#### [The task]
In the copy, include every record below exactly as it appears, but no pictures.

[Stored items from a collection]
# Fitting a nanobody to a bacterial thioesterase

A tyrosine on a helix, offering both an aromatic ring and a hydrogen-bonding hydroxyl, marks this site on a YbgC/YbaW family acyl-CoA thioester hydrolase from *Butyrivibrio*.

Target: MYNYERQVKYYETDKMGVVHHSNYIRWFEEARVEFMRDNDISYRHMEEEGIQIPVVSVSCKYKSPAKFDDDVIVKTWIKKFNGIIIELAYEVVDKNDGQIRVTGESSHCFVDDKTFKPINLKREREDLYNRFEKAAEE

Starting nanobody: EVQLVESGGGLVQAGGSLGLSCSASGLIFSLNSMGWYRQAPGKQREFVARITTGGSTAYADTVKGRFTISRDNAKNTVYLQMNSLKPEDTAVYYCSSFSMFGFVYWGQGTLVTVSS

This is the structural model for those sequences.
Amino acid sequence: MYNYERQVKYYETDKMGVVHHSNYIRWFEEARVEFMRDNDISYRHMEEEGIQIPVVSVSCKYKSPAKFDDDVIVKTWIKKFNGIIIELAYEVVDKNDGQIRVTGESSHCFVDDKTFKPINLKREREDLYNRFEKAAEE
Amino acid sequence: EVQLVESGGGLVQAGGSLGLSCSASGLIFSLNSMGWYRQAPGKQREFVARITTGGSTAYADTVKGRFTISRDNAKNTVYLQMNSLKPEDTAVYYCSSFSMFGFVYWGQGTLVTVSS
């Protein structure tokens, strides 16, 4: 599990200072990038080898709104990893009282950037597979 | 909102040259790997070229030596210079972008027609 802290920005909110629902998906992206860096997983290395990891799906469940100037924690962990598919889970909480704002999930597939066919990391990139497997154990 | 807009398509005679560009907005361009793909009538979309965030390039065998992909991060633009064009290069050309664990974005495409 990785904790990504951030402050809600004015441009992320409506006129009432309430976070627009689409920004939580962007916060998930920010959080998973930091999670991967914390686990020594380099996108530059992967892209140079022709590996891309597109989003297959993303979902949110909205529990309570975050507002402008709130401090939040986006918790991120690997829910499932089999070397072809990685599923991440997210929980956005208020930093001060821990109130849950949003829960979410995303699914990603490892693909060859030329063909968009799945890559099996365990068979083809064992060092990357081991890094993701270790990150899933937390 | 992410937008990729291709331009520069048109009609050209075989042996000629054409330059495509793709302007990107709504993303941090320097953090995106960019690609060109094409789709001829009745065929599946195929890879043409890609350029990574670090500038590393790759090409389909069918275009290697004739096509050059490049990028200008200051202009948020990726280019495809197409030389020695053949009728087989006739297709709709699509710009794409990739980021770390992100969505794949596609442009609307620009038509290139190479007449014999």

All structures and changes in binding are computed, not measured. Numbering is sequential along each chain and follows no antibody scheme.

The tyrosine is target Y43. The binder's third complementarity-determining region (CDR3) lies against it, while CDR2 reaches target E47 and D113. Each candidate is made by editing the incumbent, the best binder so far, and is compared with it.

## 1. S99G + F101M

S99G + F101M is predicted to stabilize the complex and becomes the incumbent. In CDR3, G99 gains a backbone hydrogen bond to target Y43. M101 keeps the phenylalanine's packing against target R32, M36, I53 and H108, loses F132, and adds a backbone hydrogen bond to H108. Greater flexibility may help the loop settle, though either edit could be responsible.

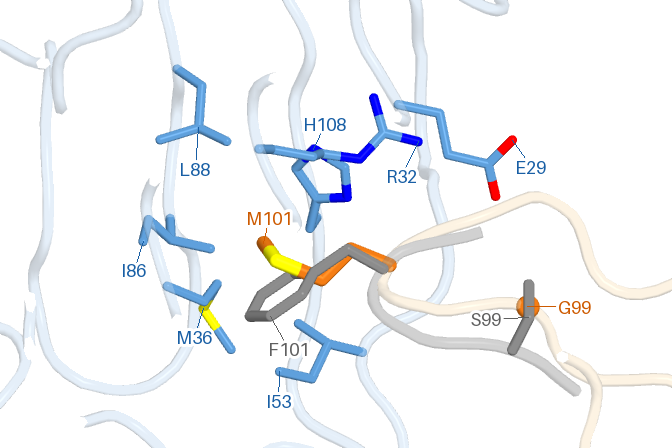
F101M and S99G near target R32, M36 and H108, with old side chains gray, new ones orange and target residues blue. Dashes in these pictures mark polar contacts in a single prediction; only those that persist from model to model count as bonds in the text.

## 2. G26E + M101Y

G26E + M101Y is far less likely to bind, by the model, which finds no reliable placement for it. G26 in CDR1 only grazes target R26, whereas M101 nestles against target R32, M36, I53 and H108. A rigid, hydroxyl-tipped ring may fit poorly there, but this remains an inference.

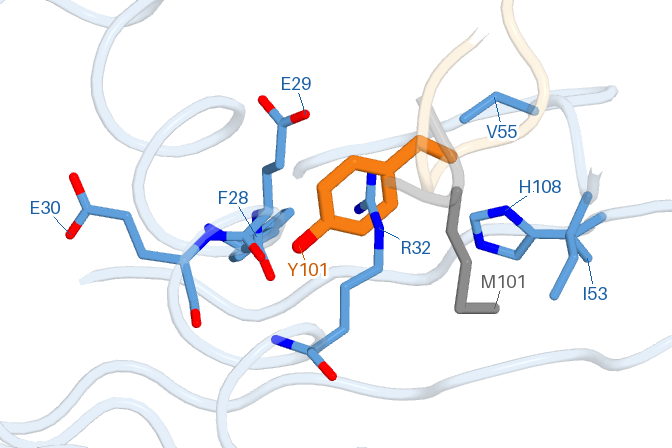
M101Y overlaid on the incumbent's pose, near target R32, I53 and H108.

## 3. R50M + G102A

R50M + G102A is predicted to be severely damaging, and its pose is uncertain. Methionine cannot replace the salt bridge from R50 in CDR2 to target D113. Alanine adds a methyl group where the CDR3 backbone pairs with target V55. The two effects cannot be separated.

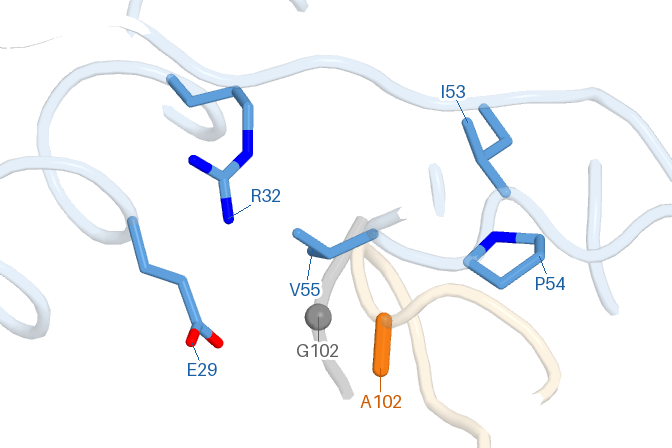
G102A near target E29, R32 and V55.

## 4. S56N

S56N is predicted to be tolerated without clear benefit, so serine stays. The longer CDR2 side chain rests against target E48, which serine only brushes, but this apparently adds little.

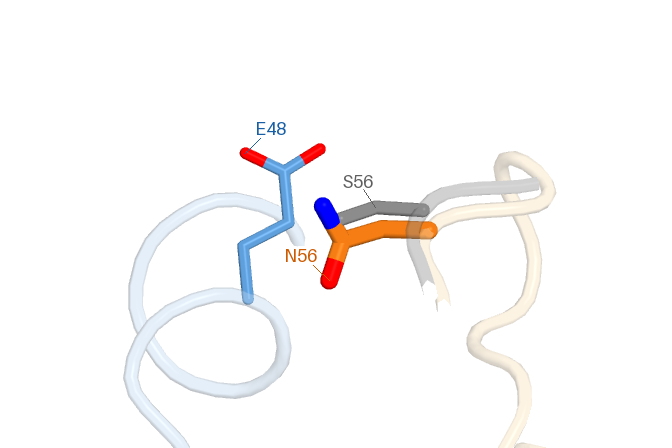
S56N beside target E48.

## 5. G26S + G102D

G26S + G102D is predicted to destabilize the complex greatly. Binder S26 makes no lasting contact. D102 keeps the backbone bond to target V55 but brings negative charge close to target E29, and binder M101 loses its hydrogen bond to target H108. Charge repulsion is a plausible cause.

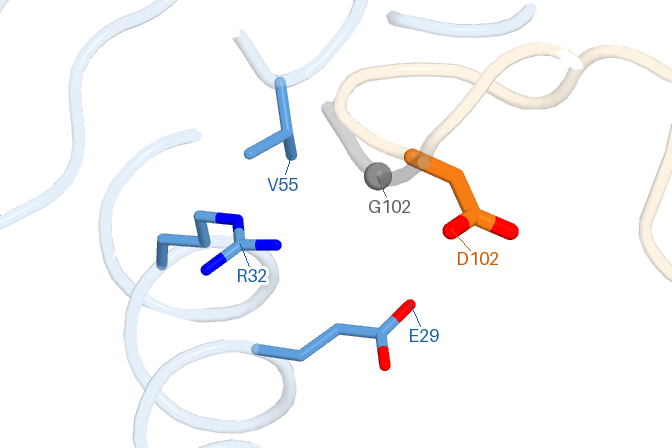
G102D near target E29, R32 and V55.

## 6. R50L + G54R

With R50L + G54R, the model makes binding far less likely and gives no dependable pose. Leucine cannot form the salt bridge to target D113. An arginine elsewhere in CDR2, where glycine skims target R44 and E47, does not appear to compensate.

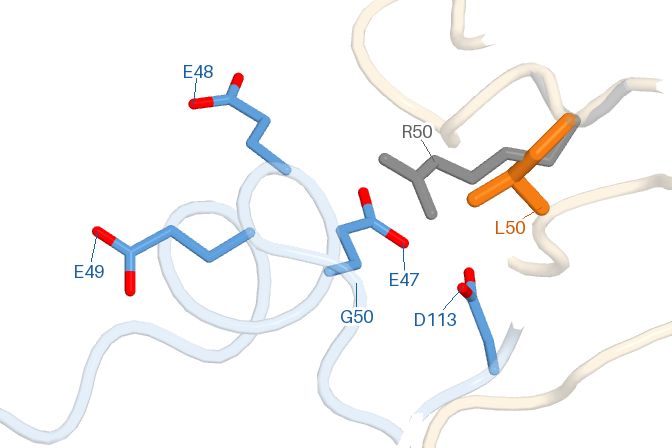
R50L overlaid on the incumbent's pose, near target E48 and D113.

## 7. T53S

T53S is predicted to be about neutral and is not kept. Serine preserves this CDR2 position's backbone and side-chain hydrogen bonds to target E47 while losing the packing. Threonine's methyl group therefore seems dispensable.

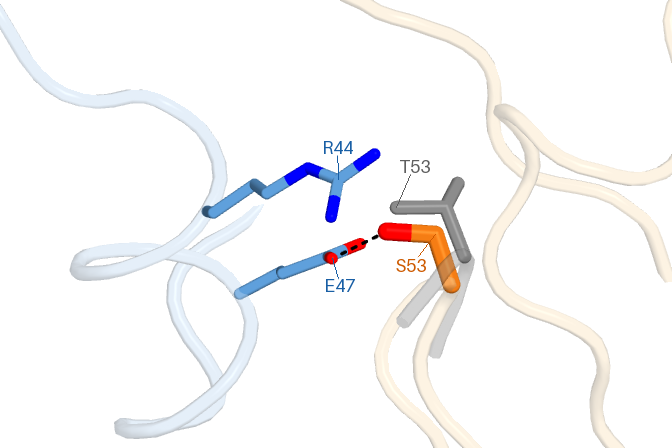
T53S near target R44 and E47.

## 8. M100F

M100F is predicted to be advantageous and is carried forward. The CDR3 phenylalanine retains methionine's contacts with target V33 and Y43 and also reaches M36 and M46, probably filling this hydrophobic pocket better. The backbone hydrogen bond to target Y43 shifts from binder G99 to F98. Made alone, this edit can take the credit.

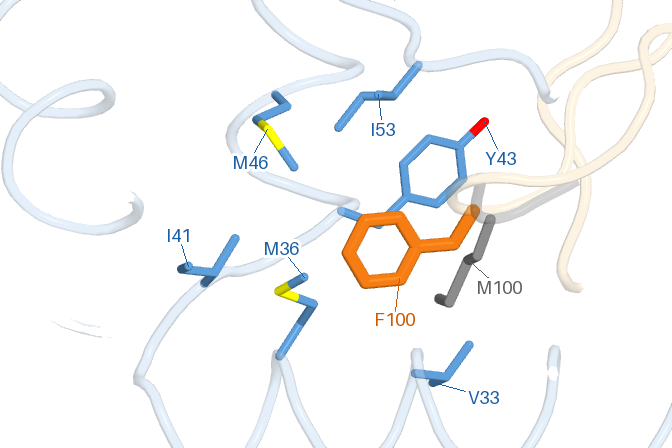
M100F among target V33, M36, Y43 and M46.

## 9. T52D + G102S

#### [Your solution]
# Fitting a nanobody to a bacterial thioesterase

A tyrosine on a helix, offering both an aromatic ring and a hydrogen-bonding hydroxyl, marks this site on a YbgC/YbaW family acyl-CoA thioester hydrolase from *Butyrivibrio*.

Target: MYNYERQVKYYETDKMGVVHHSNYIRWFEEARVEFMRDNDISYRHMEEEGIQIPVVSVSCKYKSPAKFDDDVIVKTWIKKFNGIIIELAYEVVDKNDGQIRVTGESSHCFVDDKTFKPINLKREREDLYNRFEKAAEE

Starting nanobody: EVQLVESGGGLVQAGGSLGLSCSASGLIFSLNSMGWYRQAPGKQREFVARITTGGSTAYADTVKGRFTISRDNAKNTVYLQMNSLKPEDTAVYYCSSFSMFGFVYWGQGTLVTVSS

This is the structural model for those sequences.
Amino acid sequence: MYNYERQVKYYETDKMGVVHHSNYIRWFEEARVEFMRDNDISYRHMEEEGIQIPVVSVSCKYKSPAKFDDDVIVKTWIKKFNGIIIELAYEVVDKNDGQIRVTGESSHCFVDDKTFKPINLKREREDLYNRFEKAAEE
Amino acid sequence: EVQLVESGGGLVQAGGSLGLSCSASGLIFSLNSMGWYRQAPGKQREFVARITTGGSTAYADTVKGRFTISRDNAKNTVYLQMNSLKPEDTAVYYCSSFSMFGFVYWGQGTLVTVSS
């Protein structure tokens, strides 16, 4: 599990200072990038080898709104990893009282950037597979 | 909102040259790997070229030596210079972008027609 802290920005909110629902998906992206860096997983290395990891799906469940100037924690962990598919889970909480704002999930597939066919990391990139497997154990 | 807009398509005679560009907005361009793909009538979309965030390039065998992909991060633009064009290069050309664990974005495409 990785904790990504951030402050809600004015441009992320409506006129009432309430976070627009689409920004939580962007916060998930920010959080998973930091999670991967914390686990020594380099996108530059992967892209140079022709590996891309597109989003297959993303979902949110909205529990309570975050507002402008709130401090939040986006918790991120690997829910499932089999070397072809990685599923991440997210929980956005208020930093001060821990109130849950949003829960979410995303699914990603490892693909060859030329063909968009799945890559099996365990068979083809064992060092990357081991890094993701270790990150899933937390 | 992410937008990729291709331009520069048109009609050209075989042996000629054409330059495509793709302007990107709504993303941090320097953090995106960019690609060109094409789709001829009745065929599946195929890879043409890609350029990574670090500038590393790759090409389909069918275009290697004739096509050059490049990028200008200051202009948020990726280019495809197409030389020695053949009728087989006739297709709709699509710009794409990739980021770390992100969505794949596609442009609307620009038509290139190479007449014999």

All structures and changes in binding are computed, not measured. Numbering is sequential along each chain and follows no antibody scheme.

The tyrosine is target Y43. The binder's third complementarity-determining region (CDR3) lies against it, while CDR2 reaches target E47 and D113. Each candidate is made by editing the incumbent, the best binder so far, and is compared with it.

## 1. S99G + F101M

S99G + F101M is predicted to stabilize the complex and becomes the incumbent. In CDR3, G99 gains a backbone hydrogen bond to target Y43. M101 keeps the phenylalanine's packing against target R32, M36, I53 and H108, loses F132, and adds a backbone hydrogen bond to H108. Greater flexibility may help the loop settle, though either edit could be responsible.

F101M and S99G near target R32, M36 and H108, with old side chains gray, new ones orange and target residues blue. Dashes in these pictures mark polar contacts in a single prediction; only those that persist from model to model count as bonds in the text.

## 2. G26E + M101Y

G26E + M101Y is far less likely to bind, by the model, which finds no reliable placement for it. G26 in CDR1 only grazes target R26, whereas M101 nestles against target R32, M36, I53 and H108. A rigid, hydroxyl-tipped ring may fit poorly there, but this remains an inference.

M101Y overlaid on the incumbent's pose, near target R32, I53 and H108.

## 3. R50M + G102A

R50M + G102A is predicted to be severely damaging, and its pose is uncertain. Methionine cannot replace the salt bridge from R50 in CDR2 to target D113. Alanine adds a methyl group where the CDR3 backbone pairs with target V55. The two effects cannot be separated.

G102A near target E29, R32 and V55.

## 4. S56N

S56N is predicted to be tolerated without clear benefit, so serine stays. The longer CDR2 side chain rests against target E48, which serine only brushes, but this apparently adds little.

S56N beside target E48.

## 5. G26S + G102D

G26S + G102D is predicted to destabilize the complex greatly. Binder S26 makes no lasting contact. D102 keeps the backbone bond to target V55 but brings negative charge close to target E29, and binder M101 loses its hydrogen bond to target H108. Charge repulsion is a plausible cause.

G102D near target E29, R32 and V55.

## 6. R50L + G54R

With R50L + G54R, the model makes binding far less likely and gives no dependable pose. Leucine cannot form the salt bridge to target D113. An arginine elsewhere in CDR2, where glycine skims target R44 and E47, does not appear to compensate.

R50L overlaid on the incumbent's pose, near target E48 and D113.

## 7. T53S

T53S is predicted to be about neutral and is not kept. Serine preserves this CDR2 position's backbone and side-chain hydrogen bonds to target E47 while losing the packing. Threonine's methyl group therefore seems dispensable.

T53S near target R44 and E47.

## 8. M100F

M100F is predicted to be advantageous and is carried forward. The CDR3 phenylalanine retains methionine's contacts with target V33 and Y43 and also reaches M36 and M46, probably filling this hydrophobic pocket better. The backbone hydrogen bond to target Y43 shifts from binder G99 to F98. Made alone, this edit can take the credit.

M100F among target V33, M36, Y43 and M46.

## 9. T52D + G102S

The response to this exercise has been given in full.